Stored records
Start of Block
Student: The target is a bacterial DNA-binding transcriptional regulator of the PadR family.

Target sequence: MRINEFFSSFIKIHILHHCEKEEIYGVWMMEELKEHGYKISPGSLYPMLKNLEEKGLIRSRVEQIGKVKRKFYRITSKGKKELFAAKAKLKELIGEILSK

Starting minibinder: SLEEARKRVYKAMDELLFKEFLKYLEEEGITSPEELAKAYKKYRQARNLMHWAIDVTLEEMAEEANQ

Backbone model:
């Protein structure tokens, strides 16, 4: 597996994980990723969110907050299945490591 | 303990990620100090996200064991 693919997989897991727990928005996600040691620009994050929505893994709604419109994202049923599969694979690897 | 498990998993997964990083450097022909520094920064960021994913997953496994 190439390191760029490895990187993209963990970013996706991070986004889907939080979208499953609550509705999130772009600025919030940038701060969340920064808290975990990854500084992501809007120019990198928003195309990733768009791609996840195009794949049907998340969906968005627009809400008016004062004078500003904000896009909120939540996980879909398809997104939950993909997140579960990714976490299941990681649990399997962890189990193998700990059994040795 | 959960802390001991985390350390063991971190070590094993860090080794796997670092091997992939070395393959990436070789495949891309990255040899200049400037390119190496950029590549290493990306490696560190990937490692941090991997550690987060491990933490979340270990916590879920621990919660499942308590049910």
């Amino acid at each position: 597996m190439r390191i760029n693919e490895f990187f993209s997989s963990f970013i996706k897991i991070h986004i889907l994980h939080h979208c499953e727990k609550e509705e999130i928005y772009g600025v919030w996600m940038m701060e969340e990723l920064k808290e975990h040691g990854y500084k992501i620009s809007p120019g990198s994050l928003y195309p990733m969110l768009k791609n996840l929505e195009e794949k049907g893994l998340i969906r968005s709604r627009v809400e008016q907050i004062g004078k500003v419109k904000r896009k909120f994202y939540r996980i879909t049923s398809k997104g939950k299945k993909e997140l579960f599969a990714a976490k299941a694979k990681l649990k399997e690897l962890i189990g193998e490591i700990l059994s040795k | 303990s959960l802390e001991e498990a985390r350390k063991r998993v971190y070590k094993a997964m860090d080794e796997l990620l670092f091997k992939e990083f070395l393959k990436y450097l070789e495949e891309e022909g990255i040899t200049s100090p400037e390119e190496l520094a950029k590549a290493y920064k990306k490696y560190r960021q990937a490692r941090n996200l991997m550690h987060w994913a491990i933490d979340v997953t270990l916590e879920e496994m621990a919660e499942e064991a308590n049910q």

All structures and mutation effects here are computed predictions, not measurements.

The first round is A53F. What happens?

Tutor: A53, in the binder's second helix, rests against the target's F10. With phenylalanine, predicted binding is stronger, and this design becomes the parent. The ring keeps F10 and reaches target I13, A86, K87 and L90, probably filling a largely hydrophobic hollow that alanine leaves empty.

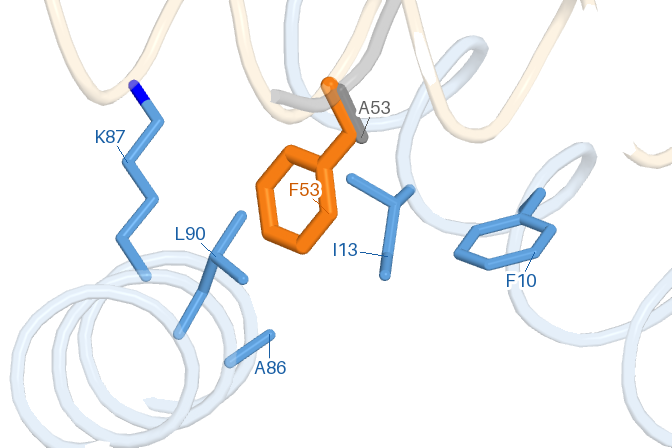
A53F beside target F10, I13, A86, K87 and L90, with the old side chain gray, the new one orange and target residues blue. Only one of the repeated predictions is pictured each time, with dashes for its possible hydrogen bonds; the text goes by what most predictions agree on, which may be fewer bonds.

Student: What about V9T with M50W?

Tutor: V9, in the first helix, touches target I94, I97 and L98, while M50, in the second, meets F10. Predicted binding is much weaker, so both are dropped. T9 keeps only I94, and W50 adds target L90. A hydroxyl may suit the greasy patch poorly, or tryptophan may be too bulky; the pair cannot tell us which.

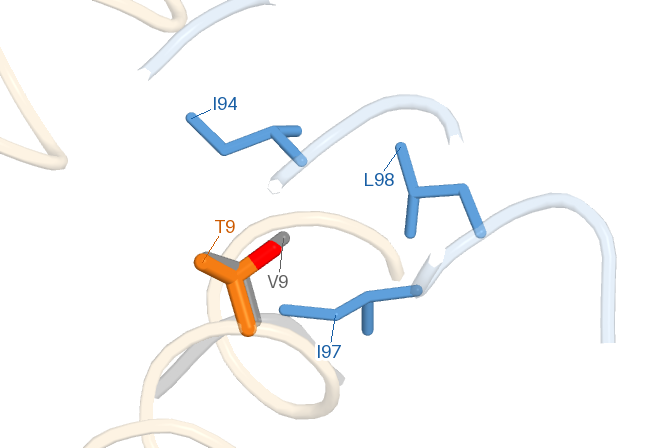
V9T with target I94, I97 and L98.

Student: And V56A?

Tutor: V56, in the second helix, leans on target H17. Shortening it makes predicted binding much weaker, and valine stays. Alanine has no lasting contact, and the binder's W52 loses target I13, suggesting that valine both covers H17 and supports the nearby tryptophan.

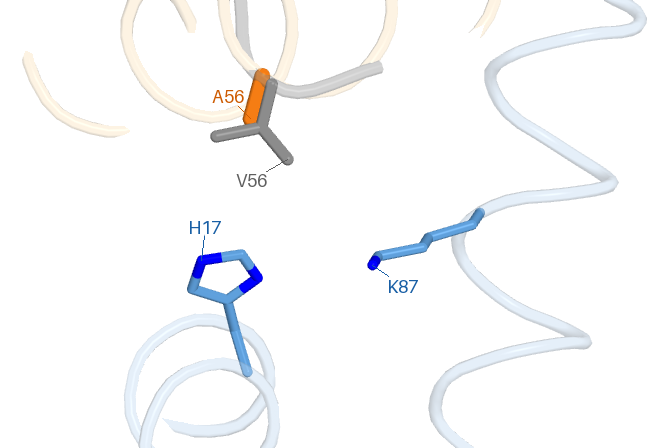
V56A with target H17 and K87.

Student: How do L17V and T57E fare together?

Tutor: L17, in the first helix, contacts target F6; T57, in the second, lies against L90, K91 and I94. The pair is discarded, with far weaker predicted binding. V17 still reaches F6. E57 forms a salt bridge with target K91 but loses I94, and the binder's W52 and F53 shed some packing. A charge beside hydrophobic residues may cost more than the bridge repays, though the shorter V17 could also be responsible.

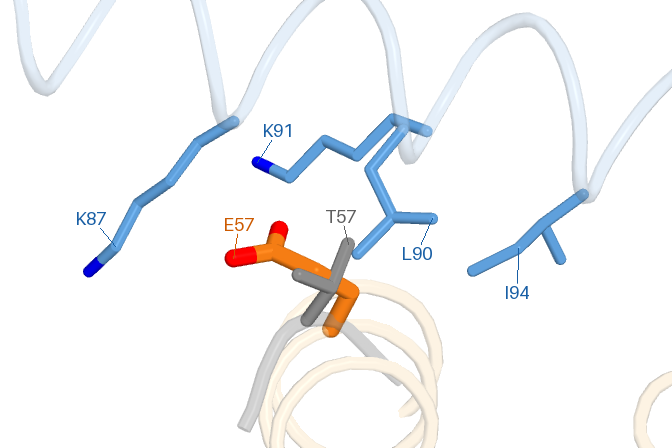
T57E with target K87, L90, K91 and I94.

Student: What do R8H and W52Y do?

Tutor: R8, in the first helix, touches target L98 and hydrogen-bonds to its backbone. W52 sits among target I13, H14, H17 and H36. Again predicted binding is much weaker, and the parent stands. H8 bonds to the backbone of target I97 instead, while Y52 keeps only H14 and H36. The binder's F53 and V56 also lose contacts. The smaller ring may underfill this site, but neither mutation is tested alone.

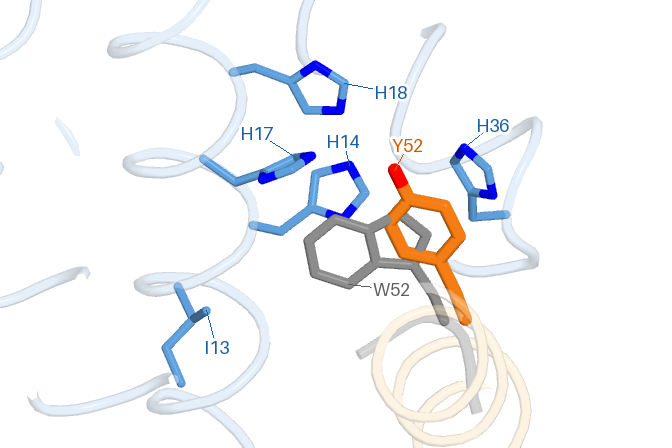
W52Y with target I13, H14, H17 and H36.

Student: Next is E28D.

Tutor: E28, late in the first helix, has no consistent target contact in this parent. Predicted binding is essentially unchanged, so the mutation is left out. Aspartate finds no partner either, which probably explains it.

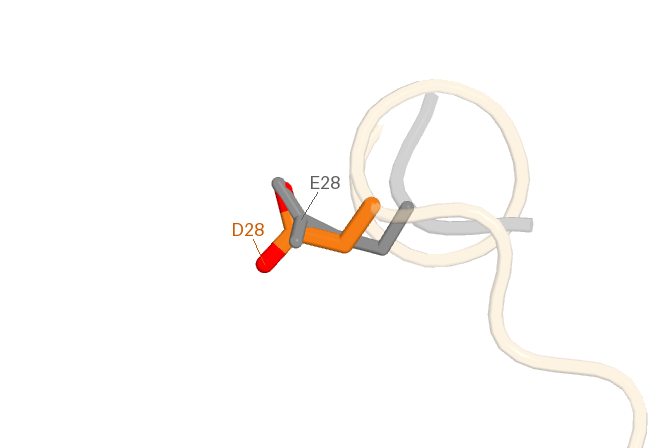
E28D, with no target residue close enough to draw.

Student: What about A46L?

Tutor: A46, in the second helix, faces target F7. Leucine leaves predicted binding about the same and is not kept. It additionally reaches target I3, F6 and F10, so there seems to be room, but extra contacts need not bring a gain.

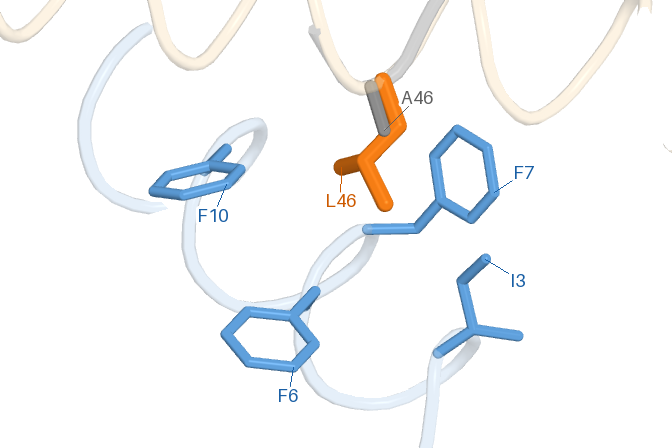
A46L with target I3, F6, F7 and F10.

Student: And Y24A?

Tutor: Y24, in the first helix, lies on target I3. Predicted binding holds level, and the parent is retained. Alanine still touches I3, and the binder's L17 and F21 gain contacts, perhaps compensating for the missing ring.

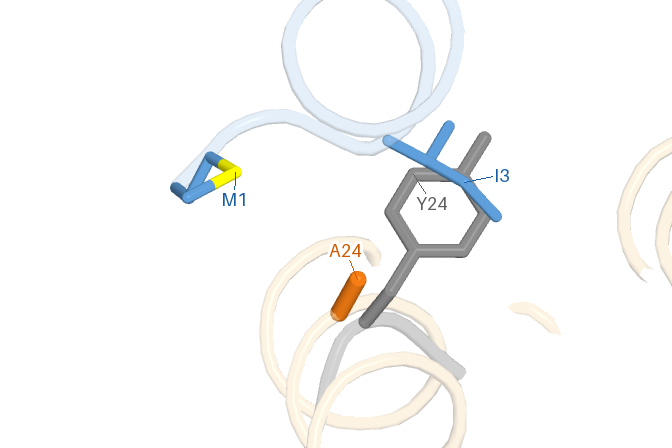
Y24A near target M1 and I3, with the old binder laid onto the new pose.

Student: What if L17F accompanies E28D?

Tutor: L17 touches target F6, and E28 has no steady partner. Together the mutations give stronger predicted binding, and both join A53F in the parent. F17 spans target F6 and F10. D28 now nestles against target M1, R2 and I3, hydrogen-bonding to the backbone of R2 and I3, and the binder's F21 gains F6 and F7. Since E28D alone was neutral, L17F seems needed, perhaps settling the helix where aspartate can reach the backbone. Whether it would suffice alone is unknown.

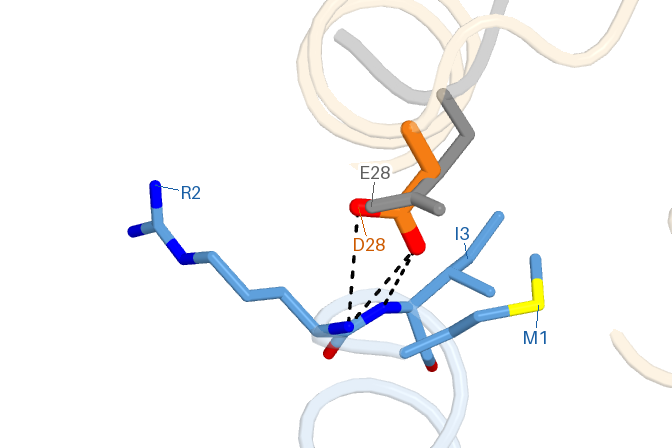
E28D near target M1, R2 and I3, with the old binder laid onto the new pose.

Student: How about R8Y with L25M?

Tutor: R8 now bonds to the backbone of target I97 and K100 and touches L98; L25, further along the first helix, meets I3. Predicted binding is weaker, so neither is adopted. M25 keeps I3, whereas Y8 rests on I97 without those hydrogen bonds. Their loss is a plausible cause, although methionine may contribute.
End of Block
Aim of the task ▸ Exactly the lines from the one that holds "Student: How about R8Y with L25M?" through the final line of the records above should be written out, and only those.

Exercise output ▸
Student: How about R8Y with L25M?

Tutor: R8 now bonds to the backbone of target I97 and K100 and touches L98; L25, further along the first helix, meets I3. Predicted binding is weaker, so neither is adopted. M25 keeps I3, whereas Y8 rests on I97 without those hydrogen bonds. Their loss is a plausible cause, although methionine may contribute.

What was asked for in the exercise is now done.